O problema é que essas brincadeiras objetificam toda uma parcela da população. E o pior é que essa objetificação lúdica não pode ser recíproca. Quantas vezes você já viu um ator negro vestido de branco?  E se você visse, como é que você interpretaria a intenção dessa pessoa? É bem possível que sua reação em cada caso seria diferente.

Uma resposta ao meu comentário no Facebook (não veio da minha amiga, mas de outra pessoa) foi a seguinte: "Natália, se todos nós tivermos que ser 100% politicamente corretos, não existiria mais humor." 

Mas será mesmo que, pra ter senso de humor, é preciso se render a imagens racistas ou brincadeiras ofensivas a todo um grupo étnico? Mais ainda, será que dar trela pra esse tipo de humor é realmente uma atitude inofensiva? Será que isso não contribui a perpetuar os estereótipos que atingem minorias étnicas no Brasil (e no mundo)?

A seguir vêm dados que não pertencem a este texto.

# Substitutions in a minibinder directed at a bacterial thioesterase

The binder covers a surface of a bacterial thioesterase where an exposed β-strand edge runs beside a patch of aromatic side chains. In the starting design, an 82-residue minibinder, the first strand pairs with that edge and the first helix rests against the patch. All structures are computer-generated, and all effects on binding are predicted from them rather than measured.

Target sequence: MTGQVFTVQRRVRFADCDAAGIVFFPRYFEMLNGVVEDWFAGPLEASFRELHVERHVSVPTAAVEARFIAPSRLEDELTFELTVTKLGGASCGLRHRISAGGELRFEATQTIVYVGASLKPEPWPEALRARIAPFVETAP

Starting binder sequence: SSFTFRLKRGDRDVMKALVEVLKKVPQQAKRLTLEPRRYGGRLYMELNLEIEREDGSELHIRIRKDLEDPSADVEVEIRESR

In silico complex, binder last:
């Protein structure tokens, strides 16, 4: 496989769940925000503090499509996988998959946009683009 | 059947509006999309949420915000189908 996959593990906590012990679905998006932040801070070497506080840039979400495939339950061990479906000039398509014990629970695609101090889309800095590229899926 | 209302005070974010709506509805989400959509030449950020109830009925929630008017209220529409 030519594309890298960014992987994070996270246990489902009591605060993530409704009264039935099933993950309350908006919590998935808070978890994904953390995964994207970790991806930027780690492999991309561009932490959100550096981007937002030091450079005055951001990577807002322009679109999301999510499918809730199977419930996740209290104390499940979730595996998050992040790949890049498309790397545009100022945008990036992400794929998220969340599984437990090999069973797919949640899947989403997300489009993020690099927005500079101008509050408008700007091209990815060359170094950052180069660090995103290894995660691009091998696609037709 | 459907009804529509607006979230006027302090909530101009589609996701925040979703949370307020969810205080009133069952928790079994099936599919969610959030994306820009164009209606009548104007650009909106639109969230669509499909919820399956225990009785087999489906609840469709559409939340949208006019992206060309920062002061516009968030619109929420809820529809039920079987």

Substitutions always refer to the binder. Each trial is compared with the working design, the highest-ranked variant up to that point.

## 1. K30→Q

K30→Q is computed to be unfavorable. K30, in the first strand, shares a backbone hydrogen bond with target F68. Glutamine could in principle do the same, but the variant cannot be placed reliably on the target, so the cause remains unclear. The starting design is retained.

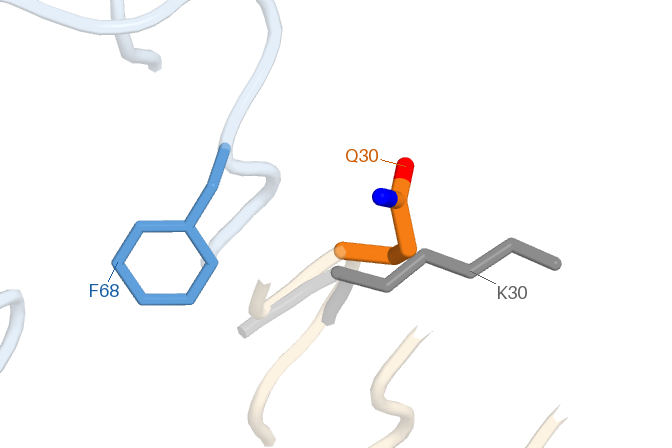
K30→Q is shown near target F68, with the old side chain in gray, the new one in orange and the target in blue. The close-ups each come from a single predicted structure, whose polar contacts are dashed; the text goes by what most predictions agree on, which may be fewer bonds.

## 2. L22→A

É claro que dá pra ter senso de humor sem ser racista!

Veja bem, eu compreendo que muito do humor é baseado em tirar sarro da desgraça alheia. Porém, nós temos que diferenciar o que é uma ofensa/piada/bricadeira que satiriza um personagem específico (com suas características pessoais e únicas) e uma ofensa/piada/brincadeira que generaliza e estereotipa todo um grupo étnico. Nenhum dos dois casos é politicamente correto, mas o segundo certamente é racista e deve ser evitado.

Uma piada politicamente incorreta pode ser extremamente engraçada (e mesmo inteligente) se for construída com base em um indivíduo específico ou uma situação específica. Esse tipo de humor às vezes tem até poder educativo.


Mas quando esse mesmo tipo de piada se baseia em estereótipos sobre um grupo étnico, sem indivíduos definidos, corre-se o risco de atribuir a esse grupo características perjorativas e daninhas, das quais é muito dificil para membros desse grupo se livrar.

Esse assunto de fantasias étnicas é bem mais complicado do que se pode imaginar. Eu por exemplo já me fantasiei de Gueixa, de Índia e de Indiana... Considerando o que eu penso hoje em dia sobre estereótipos étnicos, eu me arrependo de ter escolhido essas fantasias. E não porque eu tive intenções ofensivas quando as usei, mas porque eu contribuí à objetificação dessas identidades sem me dar conta. É importante ter senso de humor, mas também é muito importante não reforçar preconceitos étnicos atravéz do humor.